*** Block opens ***

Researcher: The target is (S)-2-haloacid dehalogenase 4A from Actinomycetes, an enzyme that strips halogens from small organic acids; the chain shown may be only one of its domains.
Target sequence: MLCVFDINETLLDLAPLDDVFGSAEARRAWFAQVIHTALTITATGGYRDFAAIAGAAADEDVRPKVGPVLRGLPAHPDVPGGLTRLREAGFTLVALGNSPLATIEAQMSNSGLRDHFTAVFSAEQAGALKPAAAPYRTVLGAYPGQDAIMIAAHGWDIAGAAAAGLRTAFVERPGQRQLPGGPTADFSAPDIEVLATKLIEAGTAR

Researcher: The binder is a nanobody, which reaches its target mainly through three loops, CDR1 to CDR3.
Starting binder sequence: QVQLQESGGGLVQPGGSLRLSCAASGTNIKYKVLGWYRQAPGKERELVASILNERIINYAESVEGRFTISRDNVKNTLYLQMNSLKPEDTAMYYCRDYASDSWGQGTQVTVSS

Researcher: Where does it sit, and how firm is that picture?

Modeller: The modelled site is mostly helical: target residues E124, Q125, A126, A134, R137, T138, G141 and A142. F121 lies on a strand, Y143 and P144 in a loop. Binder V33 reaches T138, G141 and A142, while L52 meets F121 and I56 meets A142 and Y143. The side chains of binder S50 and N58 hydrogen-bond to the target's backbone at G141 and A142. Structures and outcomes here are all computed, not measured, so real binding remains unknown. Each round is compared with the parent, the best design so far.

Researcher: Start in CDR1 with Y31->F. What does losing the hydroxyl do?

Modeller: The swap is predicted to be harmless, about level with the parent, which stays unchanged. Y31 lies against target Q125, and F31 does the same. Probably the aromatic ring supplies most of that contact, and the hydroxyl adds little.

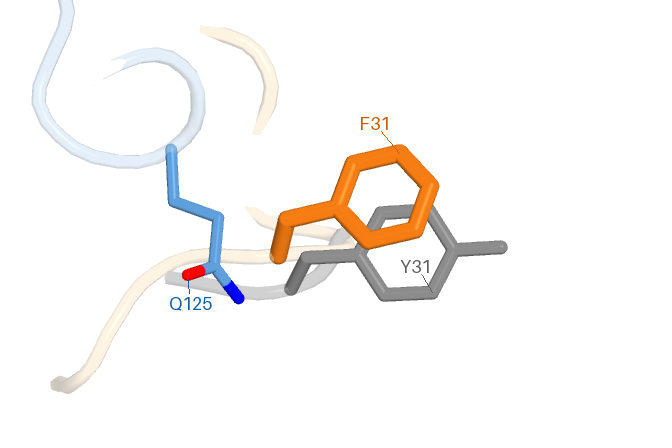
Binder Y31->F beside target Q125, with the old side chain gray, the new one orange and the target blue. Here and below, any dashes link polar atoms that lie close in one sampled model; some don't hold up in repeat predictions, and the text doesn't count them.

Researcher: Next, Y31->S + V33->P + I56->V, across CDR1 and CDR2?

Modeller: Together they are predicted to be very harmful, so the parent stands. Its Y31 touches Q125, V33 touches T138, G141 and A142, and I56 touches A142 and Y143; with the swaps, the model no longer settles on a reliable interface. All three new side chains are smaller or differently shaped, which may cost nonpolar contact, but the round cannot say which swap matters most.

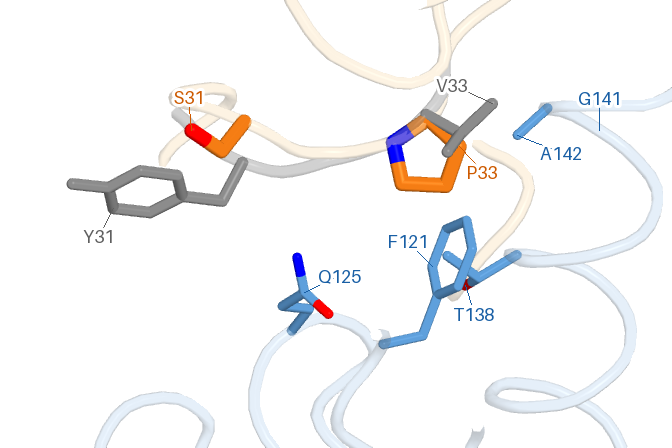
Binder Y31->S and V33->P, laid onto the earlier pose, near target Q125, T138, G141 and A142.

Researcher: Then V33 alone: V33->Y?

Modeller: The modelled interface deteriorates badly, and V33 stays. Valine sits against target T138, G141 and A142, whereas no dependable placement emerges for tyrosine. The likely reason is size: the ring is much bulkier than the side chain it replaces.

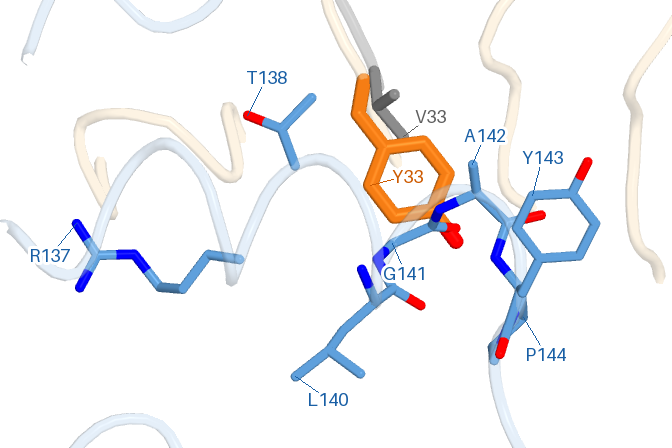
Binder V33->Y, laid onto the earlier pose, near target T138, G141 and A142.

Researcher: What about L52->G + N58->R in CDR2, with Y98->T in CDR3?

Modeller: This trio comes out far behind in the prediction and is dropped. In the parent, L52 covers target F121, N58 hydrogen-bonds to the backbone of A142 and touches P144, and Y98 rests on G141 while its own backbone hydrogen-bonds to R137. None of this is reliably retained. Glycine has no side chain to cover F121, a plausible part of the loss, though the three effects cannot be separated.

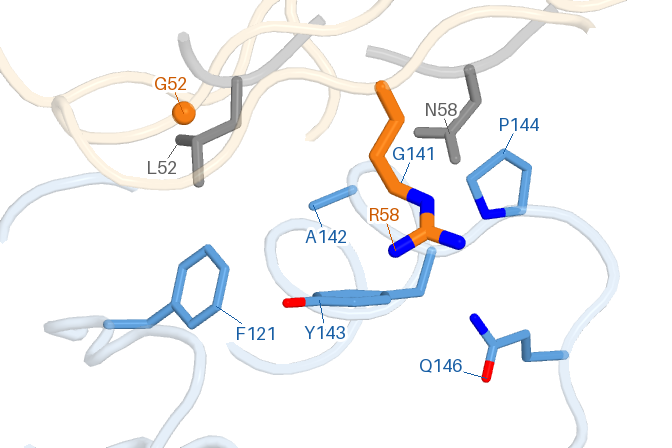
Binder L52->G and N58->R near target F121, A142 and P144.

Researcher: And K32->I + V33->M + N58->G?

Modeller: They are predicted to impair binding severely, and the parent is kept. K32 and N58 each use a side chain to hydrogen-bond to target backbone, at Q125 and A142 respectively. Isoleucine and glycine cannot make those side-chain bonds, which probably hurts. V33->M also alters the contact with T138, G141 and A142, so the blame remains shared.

*** Block closes ***

A single number, please: how many lines in the data above contain the string "hydroxyl"?

2